Вместе с тем, 1960–1970-е гг. в западной советологии достаточно широкое распространение получила прямо противоположная точка зрения в рамках так называемого «ревизионистского» направлениея Его представители, в сущности, вообще отрицали «тоталитарную природу» советского коммунизма, делали акцент на наличии определенных институтов гражданского общества, автономных от режима. Особое внимание уделялось существованию в советском обществе различных «групп интересов», «групп давления», функционирование которых, как предполагалось, противоречило тезису с тоталитарной монолитности советской системы.
Особенно богатую пищу в этом отношении давал как раз анализ политической жизни послесталинского периода.
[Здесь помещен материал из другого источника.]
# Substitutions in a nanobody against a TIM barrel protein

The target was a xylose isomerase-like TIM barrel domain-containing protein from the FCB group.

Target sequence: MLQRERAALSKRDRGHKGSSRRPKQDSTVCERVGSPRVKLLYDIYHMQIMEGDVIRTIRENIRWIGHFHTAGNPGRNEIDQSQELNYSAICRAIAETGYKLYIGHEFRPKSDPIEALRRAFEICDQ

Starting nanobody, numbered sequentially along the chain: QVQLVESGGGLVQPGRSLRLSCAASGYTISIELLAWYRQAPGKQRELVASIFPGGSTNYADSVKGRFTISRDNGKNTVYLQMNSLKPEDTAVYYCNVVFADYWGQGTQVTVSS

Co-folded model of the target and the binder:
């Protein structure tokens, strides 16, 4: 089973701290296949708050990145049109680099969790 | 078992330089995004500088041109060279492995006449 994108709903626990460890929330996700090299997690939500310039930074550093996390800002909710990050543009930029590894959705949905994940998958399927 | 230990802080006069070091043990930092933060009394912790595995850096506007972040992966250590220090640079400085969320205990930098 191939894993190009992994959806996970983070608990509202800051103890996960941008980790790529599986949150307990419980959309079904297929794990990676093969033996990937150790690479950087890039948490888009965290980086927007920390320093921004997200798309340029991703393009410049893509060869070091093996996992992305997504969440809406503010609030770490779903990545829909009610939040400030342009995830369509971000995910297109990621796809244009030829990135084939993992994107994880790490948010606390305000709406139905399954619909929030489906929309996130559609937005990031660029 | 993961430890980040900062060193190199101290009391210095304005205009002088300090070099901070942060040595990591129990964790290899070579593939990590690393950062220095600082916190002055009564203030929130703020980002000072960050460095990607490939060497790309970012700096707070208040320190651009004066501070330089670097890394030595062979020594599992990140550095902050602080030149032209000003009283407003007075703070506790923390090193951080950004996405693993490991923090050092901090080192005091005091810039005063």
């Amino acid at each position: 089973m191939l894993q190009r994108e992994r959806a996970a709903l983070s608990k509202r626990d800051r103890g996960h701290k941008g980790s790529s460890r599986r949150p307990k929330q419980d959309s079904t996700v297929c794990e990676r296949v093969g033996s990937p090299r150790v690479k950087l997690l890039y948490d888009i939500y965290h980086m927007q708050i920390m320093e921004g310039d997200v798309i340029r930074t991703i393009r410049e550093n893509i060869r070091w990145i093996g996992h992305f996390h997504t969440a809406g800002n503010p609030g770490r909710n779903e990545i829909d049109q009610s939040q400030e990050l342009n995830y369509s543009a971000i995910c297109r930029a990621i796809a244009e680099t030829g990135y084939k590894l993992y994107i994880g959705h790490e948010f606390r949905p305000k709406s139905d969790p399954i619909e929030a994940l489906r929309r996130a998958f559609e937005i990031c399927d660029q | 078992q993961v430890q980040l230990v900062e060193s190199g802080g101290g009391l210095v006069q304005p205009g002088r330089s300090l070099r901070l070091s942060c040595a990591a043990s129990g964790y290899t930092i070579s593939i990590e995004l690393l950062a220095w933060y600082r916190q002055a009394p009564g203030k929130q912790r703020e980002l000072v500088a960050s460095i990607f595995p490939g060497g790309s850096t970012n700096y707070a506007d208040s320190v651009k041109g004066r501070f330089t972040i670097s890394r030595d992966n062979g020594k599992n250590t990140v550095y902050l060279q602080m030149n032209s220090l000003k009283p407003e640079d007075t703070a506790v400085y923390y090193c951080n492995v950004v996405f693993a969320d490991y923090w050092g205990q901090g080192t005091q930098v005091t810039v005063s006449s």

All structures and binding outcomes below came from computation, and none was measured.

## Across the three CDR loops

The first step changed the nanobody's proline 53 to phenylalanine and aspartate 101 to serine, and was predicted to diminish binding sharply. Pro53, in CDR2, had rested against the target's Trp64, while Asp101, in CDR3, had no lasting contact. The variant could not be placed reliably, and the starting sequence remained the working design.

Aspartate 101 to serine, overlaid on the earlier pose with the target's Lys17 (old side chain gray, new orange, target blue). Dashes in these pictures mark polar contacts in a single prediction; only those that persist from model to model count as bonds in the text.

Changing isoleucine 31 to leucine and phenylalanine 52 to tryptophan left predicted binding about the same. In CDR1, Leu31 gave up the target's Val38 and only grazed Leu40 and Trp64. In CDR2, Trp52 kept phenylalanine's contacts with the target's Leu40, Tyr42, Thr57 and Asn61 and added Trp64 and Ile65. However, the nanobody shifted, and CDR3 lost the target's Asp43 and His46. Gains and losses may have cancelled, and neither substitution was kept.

Отмеченный подход нашел наиболее последовательное отражение в работах таких известных советологов, как Ф. Гриффитс, М. Лодж, Х. Скиллинг и особенно Д. Хоуф. В соответствии с данной концепцией, если проблематична тоталитарная природа даже сталинского режима, то тем более это очевидно для послесталинского периода (См. напр.: Lodge M. Soviet Elite Attitudes since Stalin . Columbus, 1969; SKilling H., Griffiths F. (ed.). Interest Groups in Soviet politics. Princeton, 1971; Hough J. Pluralism, Corporatism and the Soviet Union // Peurakism in the Soviet Union. L., 1983).
Наконец, в последние годы в ряде работ обосновывается тезис об определенной глубинной эволюции коммунистического режима после смерти Сталина. Так, по оценке известной немецкой исследовательницы А. фон Борке, в постсталинский период советской эпохи политический режим эволюционировал от «революционного тоталитаризмА» к «консервативному авторитаризму» (См. об этом: Отечественная история. 1993. № 1. С. 8).
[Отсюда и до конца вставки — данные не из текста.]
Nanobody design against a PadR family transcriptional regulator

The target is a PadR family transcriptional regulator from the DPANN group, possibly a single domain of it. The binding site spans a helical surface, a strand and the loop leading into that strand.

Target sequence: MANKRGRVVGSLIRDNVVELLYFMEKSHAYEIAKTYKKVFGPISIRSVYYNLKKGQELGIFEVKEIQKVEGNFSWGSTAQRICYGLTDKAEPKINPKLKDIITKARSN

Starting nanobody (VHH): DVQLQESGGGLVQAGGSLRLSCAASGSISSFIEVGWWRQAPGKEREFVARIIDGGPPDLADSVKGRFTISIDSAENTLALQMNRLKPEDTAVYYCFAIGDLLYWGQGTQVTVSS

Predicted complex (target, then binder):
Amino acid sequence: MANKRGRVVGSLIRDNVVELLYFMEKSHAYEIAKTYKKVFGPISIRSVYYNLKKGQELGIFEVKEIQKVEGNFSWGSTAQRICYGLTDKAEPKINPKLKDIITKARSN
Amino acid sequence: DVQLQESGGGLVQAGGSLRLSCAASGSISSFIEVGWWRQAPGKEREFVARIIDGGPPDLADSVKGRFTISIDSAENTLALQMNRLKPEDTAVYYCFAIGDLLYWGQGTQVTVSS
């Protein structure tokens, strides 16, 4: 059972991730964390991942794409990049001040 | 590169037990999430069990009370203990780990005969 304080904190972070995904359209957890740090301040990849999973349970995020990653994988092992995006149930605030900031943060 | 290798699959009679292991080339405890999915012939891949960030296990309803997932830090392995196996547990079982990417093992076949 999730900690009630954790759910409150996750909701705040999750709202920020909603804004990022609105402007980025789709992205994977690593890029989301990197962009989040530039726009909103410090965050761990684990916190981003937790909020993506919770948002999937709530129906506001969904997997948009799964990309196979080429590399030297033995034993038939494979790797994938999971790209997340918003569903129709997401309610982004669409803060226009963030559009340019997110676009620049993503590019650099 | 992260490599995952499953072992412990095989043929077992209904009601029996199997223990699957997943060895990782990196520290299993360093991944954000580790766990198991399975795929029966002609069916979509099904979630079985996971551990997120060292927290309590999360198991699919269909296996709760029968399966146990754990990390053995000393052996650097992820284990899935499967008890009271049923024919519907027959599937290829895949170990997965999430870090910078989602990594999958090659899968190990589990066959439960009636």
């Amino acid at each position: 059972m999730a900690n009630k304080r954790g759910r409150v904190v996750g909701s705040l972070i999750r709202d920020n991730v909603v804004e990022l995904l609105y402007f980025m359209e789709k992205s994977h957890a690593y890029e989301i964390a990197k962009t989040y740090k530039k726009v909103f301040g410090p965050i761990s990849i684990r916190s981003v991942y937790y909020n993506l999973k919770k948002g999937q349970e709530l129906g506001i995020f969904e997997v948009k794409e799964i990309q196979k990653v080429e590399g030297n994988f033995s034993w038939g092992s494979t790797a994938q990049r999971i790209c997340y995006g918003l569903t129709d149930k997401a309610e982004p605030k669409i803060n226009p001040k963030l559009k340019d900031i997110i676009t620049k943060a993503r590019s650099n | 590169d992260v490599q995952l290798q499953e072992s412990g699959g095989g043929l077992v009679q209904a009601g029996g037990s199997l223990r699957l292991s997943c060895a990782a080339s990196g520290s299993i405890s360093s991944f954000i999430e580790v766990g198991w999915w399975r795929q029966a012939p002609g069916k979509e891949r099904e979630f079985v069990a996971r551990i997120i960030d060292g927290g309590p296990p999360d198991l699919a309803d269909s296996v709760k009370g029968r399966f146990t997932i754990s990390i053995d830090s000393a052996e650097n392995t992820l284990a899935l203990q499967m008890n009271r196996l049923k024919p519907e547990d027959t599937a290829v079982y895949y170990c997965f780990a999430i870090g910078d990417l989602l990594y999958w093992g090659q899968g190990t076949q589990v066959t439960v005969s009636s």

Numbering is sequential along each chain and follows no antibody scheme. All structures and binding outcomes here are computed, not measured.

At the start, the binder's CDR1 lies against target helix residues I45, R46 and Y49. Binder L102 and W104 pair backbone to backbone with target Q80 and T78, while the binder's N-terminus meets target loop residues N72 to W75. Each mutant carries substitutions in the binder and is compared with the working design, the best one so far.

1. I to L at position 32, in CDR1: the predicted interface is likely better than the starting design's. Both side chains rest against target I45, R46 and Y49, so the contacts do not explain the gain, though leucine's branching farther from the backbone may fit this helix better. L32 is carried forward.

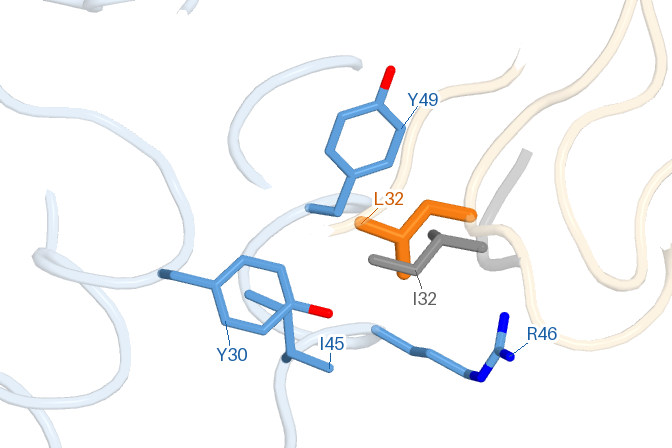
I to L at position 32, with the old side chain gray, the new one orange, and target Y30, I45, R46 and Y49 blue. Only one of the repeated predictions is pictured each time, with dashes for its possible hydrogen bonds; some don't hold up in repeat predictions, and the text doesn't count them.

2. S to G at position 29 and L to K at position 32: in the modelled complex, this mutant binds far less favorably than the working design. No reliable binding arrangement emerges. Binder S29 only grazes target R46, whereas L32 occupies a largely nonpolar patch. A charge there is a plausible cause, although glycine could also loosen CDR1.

Еще дальше в этом плане пошел американский политолог Х.Линц, который в фундаментальном коллективном труде, посвященном переходу от диктатуры к демократии в Испании (1992 г.), предложил определенную классификацию различных недемократических режимов по степени «осуществимости» демократизации. Согласно этой концепции, режимы в СССР и в странах Восточной Европы на всем протяжении послесталинской эпохи носили не тоталитарный, а «посттоталитарный» характер. Согласно Х. Линцу, эта фаза общественной эволюции характеризуется крайней слабостью гражданского общества, что затрудняет, но не исключает полностью формирование новой политической культуры и в конечном итоге – мирный реформистский переход к демократии (См.: Социологические исследования. 1993. № 3. С. 188). Следовательно, если отталкиваться от этой концепции, хрущевские преобразования носили весьма глубокое содержание и в значительной мере изменили характер политического режима.
Наконец, парадоксальную позицию по этому вопросу сформулировал американский политолог Роберт Эллсворт. В его версии, в некоторых аспектах режим Хрущева стал даже более жестоким, чем сталинский: расширился спектр применения смертной казни, в некоторых городах, помимо милицейского контроля, осуществлялось военное патрулирование, усилились гонения на религию, по масштабу которых Россия вернулась к концу 30-х годов (Ellswort R. The Soviet State. NY, 1968. P. 17–29).